**TASK INPUT:**
==========
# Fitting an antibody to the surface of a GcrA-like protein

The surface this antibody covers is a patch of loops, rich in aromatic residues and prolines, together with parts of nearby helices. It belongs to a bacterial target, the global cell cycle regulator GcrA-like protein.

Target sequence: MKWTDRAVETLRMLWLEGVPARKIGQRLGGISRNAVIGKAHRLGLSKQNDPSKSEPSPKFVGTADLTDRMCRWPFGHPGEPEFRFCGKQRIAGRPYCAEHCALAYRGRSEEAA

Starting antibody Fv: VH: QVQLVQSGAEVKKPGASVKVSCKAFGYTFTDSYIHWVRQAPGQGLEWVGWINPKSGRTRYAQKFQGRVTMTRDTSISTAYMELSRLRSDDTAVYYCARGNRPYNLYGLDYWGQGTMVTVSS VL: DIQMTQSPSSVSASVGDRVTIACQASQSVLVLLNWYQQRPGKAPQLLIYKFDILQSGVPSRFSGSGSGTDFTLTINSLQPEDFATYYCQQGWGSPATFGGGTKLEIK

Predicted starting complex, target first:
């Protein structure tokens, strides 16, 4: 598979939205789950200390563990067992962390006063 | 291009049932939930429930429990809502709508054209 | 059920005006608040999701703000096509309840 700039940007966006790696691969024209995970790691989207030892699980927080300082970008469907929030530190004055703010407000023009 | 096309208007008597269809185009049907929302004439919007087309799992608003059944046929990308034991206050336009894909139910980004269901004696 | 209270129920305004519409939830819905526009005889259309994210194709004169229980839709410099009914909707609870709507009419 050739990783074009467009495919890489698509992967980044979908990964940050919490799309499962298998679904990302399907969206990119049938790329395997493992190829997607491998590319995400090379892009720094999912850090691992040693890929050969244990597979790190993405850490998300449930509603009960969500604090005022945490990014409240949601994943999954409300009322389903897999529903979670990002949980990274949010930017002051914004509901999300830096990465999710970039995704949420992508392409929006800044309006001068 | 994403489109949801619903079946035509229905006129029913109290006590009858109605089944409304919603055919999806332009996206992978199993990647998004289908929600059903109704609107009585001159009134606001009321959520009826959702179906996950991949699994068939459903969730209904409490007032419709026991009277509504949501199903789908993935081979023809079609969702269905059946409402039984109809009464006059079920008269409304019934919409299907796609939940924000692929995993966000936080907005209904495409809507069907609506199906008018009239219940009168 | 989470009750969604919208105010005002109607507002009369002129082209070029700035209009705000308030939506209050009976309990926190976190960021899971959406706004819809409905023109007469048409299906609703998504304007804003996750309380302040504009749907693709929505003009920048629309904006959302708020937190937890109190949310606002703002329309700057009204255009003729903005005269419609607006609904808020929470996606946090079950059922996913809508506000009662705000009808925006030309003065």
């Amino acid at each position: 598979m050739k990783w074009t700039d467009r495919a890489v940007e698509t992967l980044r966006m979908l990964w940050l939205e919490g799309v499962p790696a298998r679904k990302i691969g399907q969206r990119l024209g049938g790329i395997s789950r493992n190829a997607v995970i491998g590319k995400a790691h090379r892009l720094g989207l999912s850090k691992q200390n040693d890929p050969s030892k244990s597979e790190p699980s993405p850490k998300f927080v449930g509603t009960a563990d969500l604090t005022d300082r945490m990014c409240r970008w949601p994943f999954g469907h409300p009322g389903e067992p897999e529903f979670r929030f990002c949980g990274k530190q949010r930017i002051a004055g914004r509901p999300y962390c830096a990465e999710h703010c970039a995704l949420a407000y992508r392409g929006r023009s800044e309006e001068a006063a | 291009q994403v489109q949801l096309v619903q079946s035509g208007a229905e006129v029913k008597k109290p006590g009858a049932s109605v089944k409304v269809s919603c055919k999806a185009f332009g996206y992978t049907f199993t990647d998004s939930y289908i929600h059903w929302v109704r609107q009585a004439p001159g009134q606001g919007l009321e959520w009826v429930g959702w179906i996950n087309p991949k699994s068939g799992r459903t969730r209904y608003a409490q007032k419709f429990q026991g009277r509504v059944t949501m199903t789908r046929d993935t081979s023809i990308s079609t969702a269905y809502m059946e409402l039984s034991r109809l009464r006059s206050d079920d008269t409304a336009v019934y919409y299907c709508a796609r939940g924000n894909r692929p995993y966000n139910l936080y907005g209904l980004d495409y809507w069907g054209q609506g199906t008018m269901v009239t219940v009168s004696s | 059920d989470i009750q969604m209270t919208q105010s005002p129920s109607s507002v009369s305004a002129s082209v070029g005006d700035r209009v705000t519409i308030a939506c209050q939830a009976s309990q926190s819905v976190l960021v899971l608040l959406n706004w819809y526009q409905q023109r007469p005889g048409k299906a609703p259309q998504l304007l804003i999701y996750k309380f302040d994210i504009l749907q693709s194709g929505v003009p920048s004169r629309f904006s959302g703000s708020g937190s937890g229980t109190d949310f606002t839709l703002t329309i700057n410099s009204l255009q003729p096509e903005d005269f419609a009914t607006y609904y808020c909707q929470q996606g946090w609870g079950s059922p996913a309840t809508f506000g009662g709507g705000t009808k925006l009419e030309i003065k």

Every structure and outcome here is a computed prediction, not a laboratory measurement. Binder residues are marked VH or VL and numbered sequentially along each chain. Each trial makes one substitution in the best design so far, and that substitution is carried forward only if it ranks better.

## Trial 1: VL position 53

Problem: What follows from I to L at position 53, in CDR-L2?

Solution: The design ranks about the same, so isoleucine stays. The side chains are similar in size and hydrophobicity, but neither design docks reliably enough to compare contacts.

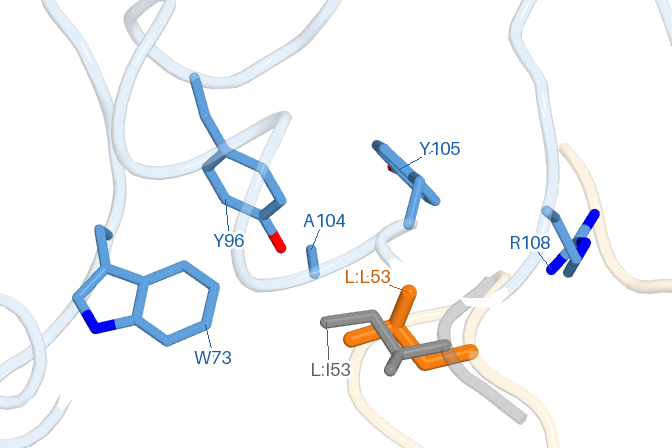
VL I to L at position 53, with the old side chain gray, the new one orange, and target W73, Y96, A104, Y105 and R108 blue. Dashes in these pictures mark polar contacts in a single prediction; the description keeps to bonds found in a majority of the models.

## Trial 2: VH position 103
==========
**EXERCISE:** Write out each record exactly as shown, but not its pictures.

**RESPONSE TO THIS EXERCISE:**
# Fitting an antibody to the surface of a GcrA-like protein

The surface this antibody covers is a patch of loops, rich in aromatic residues and prolines, together with parts of nearby helices. It belongs to a bacterial target, the global cell cycle regulator GcrA-like protein.

Target sequence: MKWTDRAVETLRMLWLEGVPARKIGQRLGGISRNAVIGKAHRLGLSKQNDPSKSEPSPKFVGTADLTDRMCRWPFGHPGEPEFRFCGKQRIAGRPYCAEHCALAYRGRSEEAA

Starting antibody Fv: VH: QVQLVQSGAEVKKPGASVKVSCKAFGYTFTDSYIHWVRQAPGQGLEWVGWINPKSGRTRYAQKFQGRVTMTRDTSISTAYMELSRLRSDDTAVYYCARGNRPYNLYGLDYWGQGTMVTVSS VL: DIQMTQSPSSVSASVGDRVTIACQASQSVLVLLNWYQQRPGKAPQLLIYKFDILQSGVPSRFSGSGSGTDFTLTINSLQPEDFATYYCQQGWGSPATFGGGTKLEIK

Predicted starting complex, target first:
């Protein structure tokens, strides 16, 4: 598979939205789950200390563990067992962390006063 | 291009049932939930429930429990809502709508054209 | 059920005006608040999701703000096509309840 700039940007966006790696691969024209995970790691989207030892699980927080300082970008469907929030530190004055703010407000023009 | 096309208007008597269809185009049907929302004439919007087309799992608003059944046929990308034991206050336009894909139910980004269901004696 | 209270129920305004519409939830819905526009005889259309994210194709004169229980839709410099009914909707609870709507009419 050739990783074009467009495919890489698509992967980044979908990964940050919490799309499962298998679904990302399907969206990119049938790329395997493992190829997607491998590319995400090379892009720094999912850090691992040693890929050969244990597979790190993405850490998300449930509603009960969500604090005022945490990014409240949601994943999954409300009322389903897999529903979670990002949980990274949010930017002051914004509901999300830096990465999710970039995704949420992508392409929006800044309006001068 | 994403489109949801619903079946035509229905006129029913109290006590009858109605089944409304919603055919999806332009996206992978199993990647998004289908929600059903109704609107009585001159009134606001009321959520009826959702179906996950991949699994068939459903969730209904409490007032419709026991009277509504949501199903789908993935081979023809079609969702269905059946409402039984109809009464006059079920008269409304019934919409299907796609939940924000692929995993966000936080907005209904495409809507069907609506199906008018009239219940009168 | 989470009750969604919208105010005002109607507002009369002129082209070029700035209009705000308030939506209050009976309990926190976190960021899971959406706004819809409905023109007469048409299906609703998504304007804003996750309380302040504009749907693709929505003009920048629309904006959302708020937190937890109190949310606002703002329309700057009204255009003729903005005269419609607006609904808020929470996606946090079950059922996913809508506000009662705000009808925006030309003065």
């Amino acid at each position: 598979m050739k990783w074009t700039d467009r495919a890489v940007e698509t992967l980044r966006m979908l990964w940050l939205e919490g799309v499962p790696a298998r679904k990302i691969g399907q969206r990119l024209g049938g790329i395997s789950r493992n190829a997607v995970i491998g590319k995400a790691h090379r892009l720094g989207l999912s850090k691992q200390n040693d890929p050969s030892k244990s597979e790190p699980s993405p850490k998300f927080v449930g509603t009960a563990d969500l604090t005022d300082r945490m990014c409240r970008w949601p994943f999954g469907h409300p009322g389903e067992p897999e529903f979670r929030f990002c949980g990274k530190q949010r930017i002051a004055g914004r509901p999300y962390c830096a990465e999710h703010c970039a995704l949420a407000y992508r392409g929006r023009s800044e309006e001068a006063a | 291009q994403v489109q949801l096309v619903q079946s035509g208007a229905e006129v029913k008597k109290p006590g009858a049932s109605v089944k409304v269809s919603c055919k999806a185009f332009g996206y992978t049907f199993t990647d998004s939930y289908i929600h059903w929302v109704r609107q009585a004439p001159g009134q606001g919007l009321e959520w009826v429930g959702w179906i996950n087309p991949k699994s068939g799992r459903t969730r209904y608003a409490q007032k419709f429990q026991g009277r509504v059944t949501m199903t789908r046929d993935t081979s023809i990308s079609t969702a269905y809502m059946e409402l039984s034991r109809l009464r006059s206050d079920d008269t409304a336009v019934y919409y299907c709508a796609r939940g924000n894909r692929p995993y966000n139910l936080y907005g209904l980004d495409y809507w069907g054209q609506g199906t008018m269901v009239t219940v009168s004696s | 059920d989470i009750q969604m209270t919208q105010s005002p129920s109607s507002v009369s305004a002129s082209v070029g005006d700035r209009v705000t519409i308030a939506c209050q939830a009976s309990q926190s819905v976190l960021v899971l608040l959406n706004w819809y526009q409905q023109r007469p005889g048409k299906a609703p259309q998504l304007l804003i999701y996750k309380f302040d994210i504009l749907q693709s194709g929505v003009p920048s004169r629309f904006s959302g703000s708020g937190s937890g229980t109190d949310f606002t839709l703002t329309i700057n410099s009204l255009q003729p096509e903005d005269f419609a009914t607006y609904y808020c909707q929470q996606g946090w609870g079950s059922p996913a309840t809508f506000g009662g709507g705000t009808k925006l009419e030309i003065k």

Every structure and outcome here is a computed prediction, not a laboratory measurement. Binder residues are marked VH or VL and numbered sequentially along each chain. Each trial makes one substitution in the best design so far, and that substitution is carried forward only if it ranks better.

## Trial 1: VL position 53

Problem: What follows from I to L at position 53, in CDR-L2?

Solution: The design ranks about the same, so isoleucine stays. The side chains are similar in size and hydrophobicity, but neither design docks reliably enough to compare contacts.

VL I to L at position 53, with the old side chain gray, the new one orange, and target W73, Y96, A104, Y105 and R108 blue. Dashes in these pictures mark polar contacts in a single prediction; the description keeps to bonds found in a majority of the models.

## Trial 2: VH position 103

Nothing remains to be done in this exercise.